-- Data for this task follows --

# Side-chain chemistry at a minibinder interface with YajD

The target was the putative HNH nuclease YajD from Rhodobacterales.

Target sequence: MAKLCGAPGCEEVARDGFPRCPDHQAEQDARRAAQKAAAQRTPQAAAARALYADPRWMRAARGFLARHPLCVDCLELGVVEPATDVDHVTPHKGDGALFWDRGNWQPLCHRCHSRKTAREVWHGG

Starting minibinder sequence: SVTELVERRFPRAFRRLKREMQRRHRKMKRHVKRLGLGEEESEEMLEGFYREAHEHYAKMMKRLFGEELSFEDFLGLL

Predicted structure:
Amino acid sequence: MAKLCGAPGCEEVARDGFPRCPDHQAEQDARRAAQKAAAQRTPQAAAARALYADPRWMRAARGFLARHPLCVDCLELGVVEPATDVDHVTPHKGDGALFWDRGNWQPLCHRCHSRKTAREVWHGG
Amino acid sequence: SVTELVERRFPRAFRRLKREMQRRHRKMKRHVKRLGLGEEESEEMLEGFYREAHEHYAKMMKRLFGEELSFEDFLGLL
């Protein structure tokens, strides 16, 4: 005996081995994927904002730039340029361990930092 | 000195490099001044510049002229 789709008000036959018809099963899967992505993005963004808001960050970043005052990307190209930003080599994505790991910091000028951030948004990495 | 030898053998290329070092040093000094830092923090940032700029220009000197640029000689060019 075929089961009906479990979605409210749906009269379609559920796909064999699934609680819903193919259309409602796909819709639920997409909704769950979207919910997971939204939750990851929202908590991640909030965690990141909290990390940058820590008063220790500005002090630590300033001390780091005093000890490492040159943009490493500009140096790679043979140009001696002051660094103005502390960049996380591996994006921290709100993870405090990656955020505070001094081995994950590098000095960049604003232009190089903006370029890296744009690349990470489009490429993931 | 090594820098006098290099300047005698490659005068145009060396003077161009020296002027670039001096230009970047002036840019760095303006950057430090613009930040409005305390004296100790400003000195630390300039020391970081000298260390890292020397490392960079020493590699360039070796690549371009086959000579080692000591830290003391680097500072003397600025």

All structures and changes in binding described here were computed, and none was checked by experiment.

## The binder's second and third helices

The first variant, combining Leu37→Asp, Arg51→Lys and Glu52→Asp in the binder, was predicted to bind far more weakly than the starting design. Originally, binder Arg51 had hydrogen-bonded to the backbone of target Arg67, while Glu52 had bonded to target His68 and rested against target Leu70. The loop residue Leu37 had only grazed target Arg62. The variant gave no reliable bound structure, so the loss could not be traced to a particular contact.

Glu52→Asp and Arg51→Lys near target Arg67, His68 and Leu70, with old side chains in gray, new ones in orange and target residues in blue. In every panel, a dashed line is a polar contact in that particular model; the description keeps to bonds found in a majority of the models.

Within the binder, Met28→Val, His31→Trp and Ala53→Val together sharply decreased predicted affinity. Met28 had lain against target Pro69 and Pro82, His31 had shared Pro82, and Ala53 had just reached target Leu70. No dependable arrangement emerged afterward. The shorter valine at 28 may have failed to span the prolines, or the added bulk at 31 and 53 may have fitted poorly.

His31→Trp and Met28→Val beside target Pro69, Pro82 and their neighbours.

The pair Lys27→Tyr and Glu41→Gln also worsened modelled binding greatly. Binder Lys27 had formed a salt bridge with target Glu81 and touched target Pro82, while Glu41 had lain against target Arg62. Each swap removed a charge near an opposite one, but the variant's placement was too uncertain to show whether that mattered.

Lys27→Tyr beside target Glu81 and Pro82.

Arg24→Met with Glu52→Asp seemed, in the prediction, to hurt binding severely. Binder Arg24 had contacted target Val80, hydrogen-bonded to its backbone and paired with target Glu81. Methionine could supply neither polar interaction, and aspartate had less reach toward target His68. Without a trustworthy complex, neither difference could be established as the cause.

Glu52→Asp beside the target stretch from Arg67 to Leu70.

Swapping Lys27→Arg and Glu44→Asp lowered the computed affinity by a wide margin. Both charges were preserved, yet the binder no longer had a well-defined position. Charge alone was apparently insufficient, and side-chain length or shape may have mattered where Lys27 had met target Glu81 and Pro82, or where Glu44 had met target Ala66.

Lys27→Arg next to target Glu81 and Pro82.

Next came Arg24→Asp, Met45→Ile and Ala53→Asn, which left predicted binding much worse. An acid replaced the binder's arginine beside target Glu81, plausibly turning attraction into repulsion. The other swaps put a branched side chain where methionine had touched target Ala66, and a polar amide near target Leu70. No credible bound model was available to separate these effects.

-- Data for this task concluded --

» What you will do
What you return should be exactly the lines above, starting at the one with "The target was" and ending at the one with "structure tokens, strides", and nothing else.

» Task answer
The target was the putative HNH nuclease YajD from Rhodobacterales.

Target sequence: MAKLCGAPGCEEVARDGFPRCPDHQAEQDARRAAQKAAAQRTPQAAAARALYADPRWMRAARGFLARHPLCVDCLELGVVEPATDVDHVTPHKGDGALFWDRGNWQPLCHRCHSRKTAREVWHGG

Starting minibinder sequence: SVTELVERRFPRAFRRLKREMQRRHRKMKRHVKRLGLGEEESEEMLEGFYREAHEHYAKMMKRLFGEELSFEDFLGLL

Predicted structure:
Amino acid sequence: MAKLCGAPGCEEVARDGFPRCPDHQAEQDARRAAQKAAAQRTPQAAAARALYADPRWMRAARGFLARHPLCVDCLELGVVEPATDVDHVTPHKGDGALFWDRGNWQPLCHRCHSRKTAREVWHGG
Amino acid sequence: SVTELVERRFPRAFRRLKREMQRRHRKMKRHVKRLGLGEEESEEMLEGFYREAHEHYAKMMKRLFGEELSFEDFLGLL
């Protein structure tokens, strides 16, 4: 005996081995994927904002730039340029361990930092 | 000195490099001044510049002229 789709008000036959018809099963899967992505993005963004808001960050970043005052990307190209930003080599994505790991910091000028951030948004990495 | 030898053998290329070092040093000094830092923090940032700029220009000197640029000689060019 075929089961009906479990979605409210749906009269379609559920796909064999699934609680819903193919259309409602796909819709639920997409909704769950979207919910997971939204939750990851929202908590991640909030965690990141909290990390940058820590008063220790500005002090630590300033001390780091005093000890490492040159943009490493500009140096790679043979140009001696002051660094103005502390960049996380591996994006921290709100993870405090990656955020505070001094081995994950590098000095960049604003232009190089903006370029890296744009690349990470489009490429993931 | 090594820098006098290099300047005698490659005068145009060396003077161009020296002027670039001096230009970047002036840019760095303006950057430090613009930040409005305390004296100790400003000195630390300039020391970081000298260390890292020397490392960079020493590699360039070796690549371009086959000579080692000591830290003391680097500072003397600025």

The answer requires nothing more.